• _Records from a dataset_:
^^^^
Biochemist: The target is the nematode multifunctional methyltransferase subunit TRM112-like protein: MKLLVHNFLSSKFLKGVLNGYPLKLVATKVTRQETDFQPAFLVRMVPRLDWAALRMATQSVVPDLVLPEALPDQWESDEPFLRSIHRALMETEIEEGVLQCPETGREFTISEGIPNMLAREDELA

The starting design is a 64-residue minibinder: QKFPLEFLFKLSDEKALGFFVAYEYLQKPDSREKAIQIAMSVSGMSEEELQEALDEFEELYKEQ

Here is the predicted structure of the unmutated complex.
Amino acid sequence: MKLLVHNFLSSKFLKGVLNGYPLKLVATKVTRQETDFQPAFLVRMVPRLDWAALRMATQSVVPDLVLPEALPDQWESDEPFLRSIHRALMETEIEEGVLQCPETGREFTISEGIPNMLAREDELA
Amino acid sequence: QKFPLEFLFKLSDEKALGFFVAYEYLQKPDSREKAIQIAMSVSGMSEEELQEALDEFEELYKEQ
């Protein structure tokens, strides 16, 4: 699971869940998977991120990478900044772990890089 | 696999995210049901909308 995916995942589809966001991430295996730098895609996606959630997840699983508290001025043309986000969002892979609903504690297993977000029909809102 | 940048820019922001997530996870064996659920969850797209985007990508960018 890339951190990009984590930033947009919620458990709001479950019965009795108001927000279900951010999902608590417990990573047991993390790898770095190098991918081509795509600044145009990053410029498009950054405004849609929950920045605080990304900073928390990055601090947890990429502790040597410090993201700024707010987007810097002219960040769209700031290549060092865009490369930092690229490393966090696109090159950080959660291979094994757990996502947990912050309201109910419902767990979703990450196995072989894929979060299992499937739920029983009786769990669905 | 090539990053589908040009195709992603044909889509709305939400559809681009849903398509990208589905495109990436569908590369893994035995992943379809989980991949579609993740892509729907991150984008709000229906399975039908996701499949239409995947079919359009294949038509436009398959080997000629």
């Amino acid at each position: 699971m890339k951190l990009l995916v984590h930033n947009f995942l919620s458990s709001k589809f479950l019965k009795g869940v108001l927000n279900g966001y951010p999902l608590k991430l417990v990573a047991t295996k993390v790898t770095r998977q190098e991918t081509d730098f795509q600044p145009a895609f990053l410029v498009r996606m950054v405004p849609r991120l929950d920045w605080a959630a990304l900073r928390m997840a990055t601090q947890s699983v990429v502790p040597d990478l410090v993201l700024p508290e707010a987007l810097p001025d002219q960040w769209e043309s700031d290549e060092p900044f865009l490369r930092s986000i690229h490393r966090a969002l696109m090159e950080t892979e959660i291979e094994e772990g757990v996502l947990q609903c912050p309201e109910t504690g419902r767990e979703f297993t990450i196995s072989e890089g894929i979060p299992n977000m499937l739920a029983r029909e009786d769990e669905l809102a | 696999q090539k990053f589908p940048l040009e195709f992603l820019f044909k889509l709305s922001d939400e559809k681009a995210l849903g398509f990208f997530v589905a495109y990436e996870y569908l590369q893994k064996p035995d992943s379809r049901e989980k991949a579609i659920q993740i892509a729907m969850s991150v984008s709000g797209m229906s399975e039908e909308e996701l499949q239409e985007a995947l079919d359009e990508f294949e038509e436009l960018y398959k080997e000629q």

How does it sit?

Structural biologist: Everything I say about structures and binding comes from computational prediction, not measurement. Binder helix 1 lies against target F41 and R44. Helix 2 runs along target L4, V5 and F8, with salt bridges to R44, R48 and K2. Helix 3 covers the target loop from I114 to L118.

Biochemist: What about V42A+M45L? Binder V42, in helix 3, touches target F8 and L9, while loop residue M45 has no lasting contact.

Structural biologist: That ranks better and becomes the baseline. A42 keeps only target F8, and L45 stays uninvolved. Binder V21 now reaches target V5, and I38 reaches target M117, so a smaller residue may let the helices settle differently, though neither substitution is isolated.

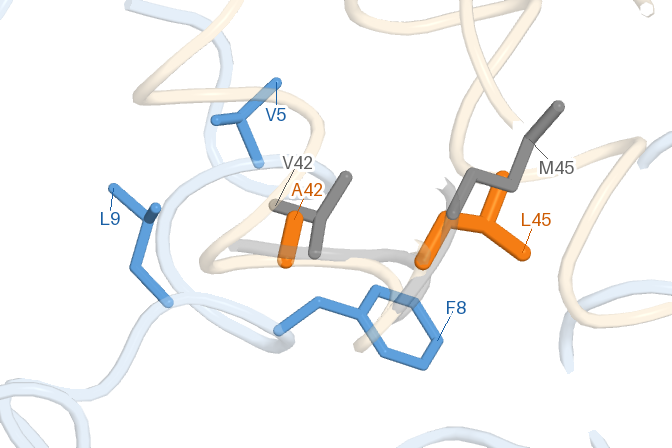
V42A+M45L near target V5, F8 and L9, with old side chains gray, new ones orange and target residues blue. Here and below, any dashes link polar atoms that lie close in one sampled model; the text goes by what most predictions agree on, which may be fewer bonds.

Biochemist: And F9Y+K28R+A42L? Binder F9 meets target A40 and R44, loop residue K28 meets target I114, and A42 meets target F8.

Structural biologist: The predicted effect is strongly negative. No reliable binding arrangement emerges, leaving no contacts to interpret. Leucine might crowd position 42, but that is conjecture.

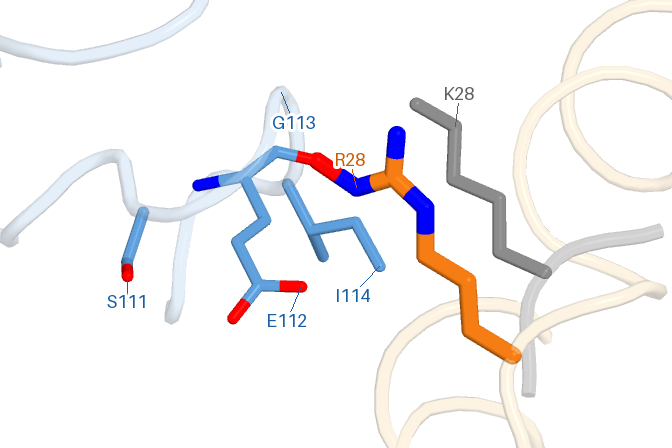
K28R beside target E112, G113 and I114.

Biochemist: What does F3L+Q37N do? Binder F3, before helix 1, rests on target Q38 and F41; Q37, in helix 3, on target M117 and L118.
^^^^
• _PROMPT_:
Could you repeat every record exactly as written, with the pictures left out?

• _ANSWER TO THE PROBLEM_:
Biochemist: The target is the nematode multifunctional methyltransferase subunit TRM112-like protein: MKLLVHNFLSSKFLKGVLNGYPLKLVATKVTRQETDFQPAFLVRMVPRLDWAALRMATQSVVPDLVLPEALPDQWESDEPFLRSIHRALMETEIEEGVLQCPETGREFTISEGIPNMLAREDELA

The starting design is a 64-residue minibinder: QKFPLEFLFKLSDEKALGFFVAYEYLQKPDSREKAIQIAMSVSGMSEEELQEALDEFEELYKEQ

Here is the predicted structure of the unmutated complex.
Amino acid sequence: MKLLVHNFLSSKFLKGVLNGYPLKLVATKVTRQETDFQPAFLVRMVPRLDWAALRMATQSVVPDLVLPEALPDQWESDEPFLRSIHRALMETEIEEGVLQCPETGREFTISEGIPNMLAREDELA
Amino acid sequence: QKFPLEFLFKLSDEKALGFFVAYEYLQKPDSREKAIQIAMSVSGMSEEELQEALDEFEELYKEQ
């Protein structure tokens, strides 16, 4: 699971869940998977991120990478900044772990890089 | 696999995210049901909308 995916995942589809966001991430295996730098895609996606959630997840699983508290001025043309986000969002892979609903504690297993977000029909809102 | 940048820019922001997530996870064996659920969850797209985007990508960018 890339951190990009984590930033947009919620458990709001479950019965009795108001927000279900951010999902608590417990990573047991993390790898770095190098991918081509795509600044145009990053410029498009950054405004849609929950920045605080990304900073928390990055601090947890990429502790040597410090993201700024707010987007810097002219960040769209700031290549060092865009490369930092690229490393966090696109090159950080959660291979094994757990996502947990912050309201109910419902767990979703990450196995072989894929979060299992499937739920029983009786769990669905 | 090539990053589908040009195709992603044909889509709305939400559809681009849903398509990208589905495109990436569908590369893994035995992943379809989980991949579609993740892509729907991150984008709000229906399975039908996701499949239409995947079919359009294949038509436009398959080997000629």
């Amino acid at each position: 699971m890339k951190l990009l995916v984590h930033n947009f995942l919620s458990s709001k589809f479950l019965k009795g869940v108001l927000n279900g966001y951010p999902l608590k991430l417990v990573a047991t295996k993390v790898t770095r998977q190098e991918t081509d730098f795509q600044p145009a895609f990053l410029v498009r996606m950054v405004p849609r991120l929950d920045w605080a959630a990304l900073r928390m997840a990055t601090q947890s699983v990429v502790p040597d990478l410090v993201l700024p508290e707010a987007l810097p001025d002219q960040w769209e043309s700031d290549e060092p900044f865009l490369r930092s986000i690229h490393r966090a969002l696109m090159e950080t892979e959660i291979e094994e772990g757990v996502l947990q609903c912050p309201e109910t504690g419902r767990e979703f297993t990450i196995s072989e890089g894929i979060p299992n977000m499937l739920a029983r029909e009786d769990e669905l809102a | 696999q090539k990053f589908p940048l040009e195709f992603l820019f044909k889509l709305s922001d939400e559809k681009a995210l849903g398509f990208f997530v589905a495109y990436e996870y569908l590369q893994k064996p035995d992943s379809r049901e989980k991949a579609i659920q993740i892509a729907m969850s991150v984008s709000g797209m229906s399975e039908e909308e996701l499949q239409e985007a995947l079919d359009e990508f294949e038509e436009l960018y398959k080997e000629q």

How does it sit?

Structural biologist: Everything I say about structures and binding comes from computational prediction, not measurement. Binder helix 1 lies against target F41 and R44. Helix 2 runs along target L4, V5 and F8, with salt bridges to R44, R48 and K2. Helix 3 covers the target loop from I114 to L118.

Biochemist: What about V42A+M45L? Binder V42, in helix 3, touches target F8 and L9, while loop residue M45 has no lasting contact.

Structural biologist: That ranks better and becomes the baseline. A42 keeps only target F8, and L45 stays uninvolved. Binder V21 now reaches target V5, and I38 reaches target M117, so a smaller residue may let the helices settle differently, though neither substitution is isolated.

V42A+M45L near target V5, F8 and L9, with old side chains gray, new ones orange and target residues blue. Here and below, any dashes link polar atoms that lie close in one sampled model; the text goes by what most predictions agree on, which may be fewer bonds.

Biochemist: And F9Y+K28R+A42L? Binder F9 meets target A40 and R44, loop residue K28 meets target I114, and A42 meets target F8.

Structural biologist: The predicted effect is strongly negative. No reliable binding arrangement emerges, leaving no contacts to interpret. Leucine might crowd position 42, but that is conjecture.

K28R beside target E112, G113 and I114.

Biochemist: What does F3L+Q37N do? Binder F3, before helix 1, rests on target Q38 and F41; Q37, in helix 3, on target M117 and L118.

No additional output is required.